A friend texted me today to tell me that a friend of her’s saw #KobeBryant at #Catholic Mass this morning. Mass is the worship of God. Heaven is the worship of God. Go to Mass here so that you can worship God forever in heaven.
Podobnym wspomnieniem o znanym koszykarzu podzieliła się piosenkarka Cristina Ballestero. Kobe przepuścił ją w kolejce do komunii i pochwalił jej głos.
"Jego najbardziej inspirującą decyzją była ta o zwróceniu się do wiary w Boga i otrzymaniu Bożego miłosierdzia oraz o tym, by być lepszym człowiekiem" - napisała wokalistka na Instagramie.
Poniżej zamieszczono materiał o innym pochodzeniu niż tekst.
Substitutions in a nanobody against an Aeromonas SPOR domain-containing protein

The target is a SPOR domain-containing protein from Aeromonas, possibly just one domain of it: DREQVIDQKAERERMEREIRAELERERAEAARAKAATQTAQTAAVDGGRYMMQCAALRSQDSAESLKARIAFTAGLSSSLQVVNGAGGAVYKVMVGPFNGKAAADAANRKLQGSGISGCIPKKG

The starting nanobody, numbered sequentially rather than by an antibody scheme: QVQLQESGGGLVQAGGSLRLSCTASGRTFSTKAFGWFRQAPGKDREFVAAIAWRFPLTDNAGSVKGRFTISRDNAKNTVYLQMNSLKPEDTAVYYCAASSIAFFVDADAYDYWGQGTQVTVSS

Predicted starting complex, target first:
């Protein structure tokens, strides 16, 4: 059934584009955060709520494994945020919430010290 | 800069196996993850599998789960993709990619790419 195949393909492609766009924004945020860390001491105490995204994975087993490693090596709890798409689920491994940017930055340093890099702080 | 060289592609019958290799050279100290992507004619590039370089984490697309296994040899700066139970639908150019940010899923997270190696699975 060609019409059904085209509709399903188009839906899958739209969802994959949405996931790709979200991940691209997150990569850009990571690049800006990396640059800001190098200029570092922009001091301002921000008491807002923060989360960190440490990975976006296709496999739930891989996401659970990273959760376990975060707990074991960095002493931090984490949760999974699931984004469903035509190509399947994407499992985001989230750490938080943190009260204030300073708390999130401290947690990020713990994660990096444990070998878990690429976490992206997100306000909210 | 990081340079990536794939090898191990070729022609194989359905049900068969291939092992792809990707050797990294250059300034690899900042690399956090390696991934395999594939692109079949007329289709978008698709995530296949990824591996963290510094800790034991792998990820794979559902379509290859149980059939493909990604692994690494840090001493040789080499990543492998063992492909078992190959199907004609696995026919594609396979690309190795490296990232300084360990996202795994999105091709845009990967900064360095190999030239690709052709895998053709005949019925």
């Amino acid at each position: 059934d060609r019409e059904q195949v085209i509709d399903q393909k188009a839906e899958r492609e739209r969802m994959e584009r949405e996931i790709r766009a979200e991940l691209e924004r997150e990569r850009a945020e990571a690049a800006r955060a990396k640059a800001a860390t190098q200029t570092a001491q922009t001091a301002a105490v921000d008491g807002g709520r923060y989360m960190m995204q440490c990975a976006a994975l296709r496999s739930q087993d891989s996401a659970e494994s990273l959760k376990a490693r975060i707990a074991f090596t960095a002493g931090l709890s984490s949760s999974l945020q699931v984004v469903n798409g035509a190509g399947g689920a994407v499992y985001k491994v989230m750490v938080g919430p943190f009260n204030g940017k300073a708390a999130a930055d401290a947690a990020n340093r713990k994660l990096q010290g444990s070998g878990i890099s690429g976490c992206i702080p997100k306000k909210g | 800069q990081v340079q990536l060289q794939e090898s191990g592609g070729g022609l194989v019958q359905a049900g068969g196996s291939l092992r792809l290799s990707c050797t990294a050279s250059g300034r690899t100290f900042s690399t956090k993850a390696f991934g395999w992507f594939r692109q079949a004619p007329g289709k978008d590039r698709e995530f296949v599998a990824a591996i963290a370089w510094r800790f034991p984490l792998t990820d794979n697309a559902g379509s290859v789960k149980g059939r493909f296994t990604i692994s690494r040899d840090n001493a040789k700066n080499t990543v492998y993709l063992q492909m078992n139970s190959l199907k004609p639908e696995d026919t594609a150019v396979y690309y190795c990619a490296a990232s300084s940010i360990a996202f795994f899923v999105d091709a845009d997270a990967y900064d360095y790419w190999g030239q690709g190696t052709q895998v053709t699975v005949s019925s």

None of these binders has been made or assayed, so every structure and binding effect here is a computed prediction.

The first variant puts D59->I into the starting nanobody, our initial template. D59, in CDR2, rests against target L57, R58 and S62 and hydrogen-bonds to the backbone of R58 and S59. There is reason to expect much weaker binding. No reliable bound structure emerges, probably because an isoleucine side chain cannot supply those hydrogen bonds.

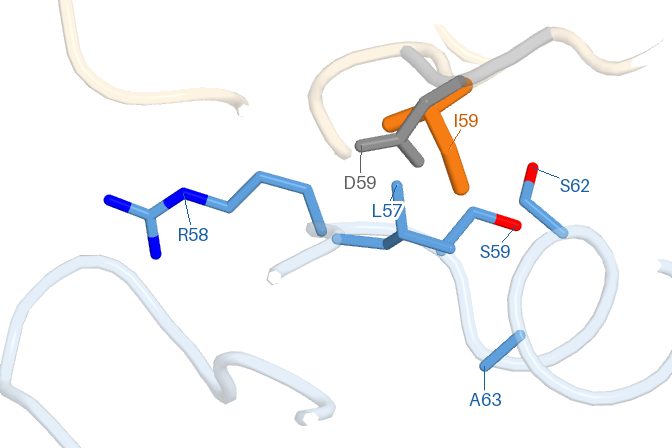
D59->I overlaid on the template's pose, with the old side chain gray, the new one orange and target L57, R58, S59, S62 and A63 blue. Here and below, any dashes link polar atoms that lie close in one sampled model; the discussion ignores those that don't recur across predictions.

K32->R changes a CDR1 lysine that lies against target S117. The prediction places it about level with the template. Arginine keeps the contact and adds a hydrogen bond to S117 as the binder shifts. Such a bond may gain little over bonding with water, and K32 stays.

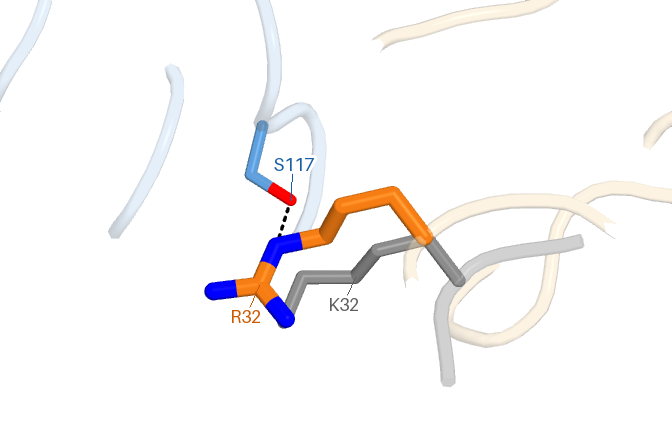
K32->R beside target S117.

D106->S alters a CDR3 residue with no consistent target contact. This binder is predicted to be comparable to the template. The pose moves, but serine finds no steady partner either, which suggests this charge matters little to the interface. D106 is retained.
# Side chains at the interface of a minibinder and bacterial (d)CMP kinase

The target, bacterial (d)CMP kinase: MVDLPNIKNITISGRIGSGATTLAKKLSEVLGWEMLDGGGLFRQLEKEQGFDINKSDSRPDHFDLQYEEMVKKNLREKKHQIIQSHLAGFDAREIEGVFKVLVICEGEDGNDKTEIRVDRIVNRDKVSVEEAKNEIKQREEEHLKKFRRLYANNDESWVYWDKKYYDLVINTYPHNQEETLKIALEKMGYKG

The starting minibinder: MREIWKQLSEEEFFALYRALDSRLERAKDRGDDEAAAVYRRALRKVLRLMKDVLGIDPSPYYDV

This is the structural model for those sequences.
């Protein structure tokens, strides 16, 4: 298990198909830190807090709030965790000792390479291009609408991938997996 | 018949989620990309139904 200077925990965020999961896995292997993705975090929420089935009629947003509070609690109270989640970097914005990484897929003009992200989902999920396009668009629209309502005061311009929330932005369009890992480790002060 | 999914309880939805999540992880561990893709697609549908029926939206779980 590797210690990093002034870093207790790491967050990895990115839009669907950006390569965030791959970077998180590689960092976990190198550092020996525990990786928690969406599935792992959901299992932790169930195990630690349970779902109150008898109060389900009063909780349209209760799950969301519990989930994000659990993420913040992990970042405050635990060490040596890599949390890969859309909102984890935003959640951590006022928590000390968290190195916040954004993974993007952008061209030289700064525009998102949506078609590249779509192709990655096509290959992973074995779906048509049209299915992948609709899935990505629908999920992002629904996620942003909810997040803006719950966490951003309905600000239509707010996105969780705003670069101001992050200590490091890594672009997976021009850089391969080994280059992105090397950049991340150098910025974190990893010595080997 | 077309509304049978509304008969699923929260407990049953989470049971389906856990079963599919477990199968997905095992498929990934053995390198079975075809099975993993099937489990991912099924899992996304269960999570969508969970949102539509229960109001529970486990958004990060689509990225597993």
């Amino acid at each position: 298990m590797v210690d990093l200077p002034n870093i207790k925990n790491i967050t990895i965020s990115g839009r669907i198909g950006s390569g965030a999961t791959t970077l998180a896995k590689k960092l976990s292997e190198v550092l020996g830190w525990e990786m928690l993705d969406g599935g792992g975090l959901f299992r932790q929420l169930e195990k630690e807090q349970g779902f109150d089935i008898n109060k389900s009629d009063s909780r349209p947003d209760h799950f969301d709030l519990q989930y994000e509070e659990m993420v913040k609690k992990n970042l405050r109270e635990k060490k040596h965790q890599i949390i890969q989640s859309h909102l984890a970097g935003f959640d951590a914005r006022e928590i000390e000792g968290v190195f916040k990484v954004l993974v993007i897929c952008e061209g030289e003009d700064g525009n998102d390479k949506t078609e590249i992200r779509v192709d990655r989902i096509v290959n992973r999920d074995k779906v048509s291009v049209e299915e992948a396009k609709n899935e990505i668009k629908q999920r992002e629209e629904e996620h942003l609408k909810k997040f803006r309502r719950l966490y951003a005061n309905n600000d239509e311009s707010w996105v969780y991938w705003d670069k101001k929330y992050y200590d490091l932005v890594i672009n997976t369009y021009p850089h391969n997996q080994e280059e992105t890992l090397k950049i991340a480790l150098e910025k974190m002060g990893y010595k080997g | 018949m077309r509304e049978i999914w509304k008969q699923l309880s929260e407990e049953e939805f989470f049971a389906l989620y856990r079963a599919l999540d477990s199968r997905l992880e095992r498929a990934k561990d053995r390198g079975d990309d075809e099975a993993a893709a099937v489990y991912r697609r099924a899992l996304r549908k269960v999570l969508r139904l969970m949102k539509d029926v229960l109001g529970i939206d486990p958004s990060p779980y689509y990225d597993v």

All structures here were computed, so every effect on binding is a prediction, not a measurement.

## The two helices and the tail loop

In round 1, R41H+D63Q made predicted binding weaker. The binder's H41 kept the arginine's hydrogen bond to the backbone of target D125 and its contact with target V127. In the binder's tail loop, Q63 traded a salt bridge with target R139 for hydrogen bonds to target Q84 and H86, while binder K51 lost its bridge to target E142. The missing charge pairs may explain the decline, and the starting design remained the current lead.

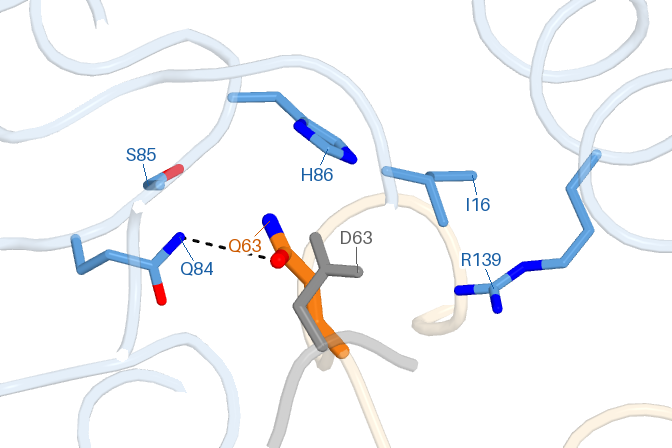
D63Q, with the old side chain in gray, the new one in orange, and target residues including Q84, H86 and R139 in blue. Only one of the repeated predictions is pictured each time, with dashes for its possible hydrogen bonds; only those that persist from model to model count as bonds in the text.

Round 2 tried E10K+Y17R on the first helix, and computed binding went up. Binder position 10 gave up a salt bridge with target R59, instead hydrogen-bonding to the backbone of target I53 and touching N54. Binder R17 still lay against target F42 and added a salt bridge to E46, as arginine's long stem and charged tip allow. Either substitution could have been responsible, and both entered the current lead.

Początkiem nawrócenia koszykarza były wydarzenia z 2003 roku. Dwa lata wcześniej ożenił się on z Vanessą Laine, a tamtego roku urodziła im się pierwsza córka. Bryant musiał jednak zmierzyć się z oskarżeniami o gwałt, jakie wniosła przeciwko niemu pracownica hotelu, w którym przebywał kilka tygodni wcześniej. Kobe przyznał się do współżycia z kobietą, ale stanowczo zapewnił, że odbyło się to za zgodą obojga. Ostatecznie zarzuty wobec niego zostały oddalone po niemal roku, ale koszykarz odczuł poważnie konsekwencje zamieszania wokół niego i zdrady żony. Od Bryanta odwrócili się sponsorzy i reklamodawcy. Mimo to jego małżeństwo przetrwało.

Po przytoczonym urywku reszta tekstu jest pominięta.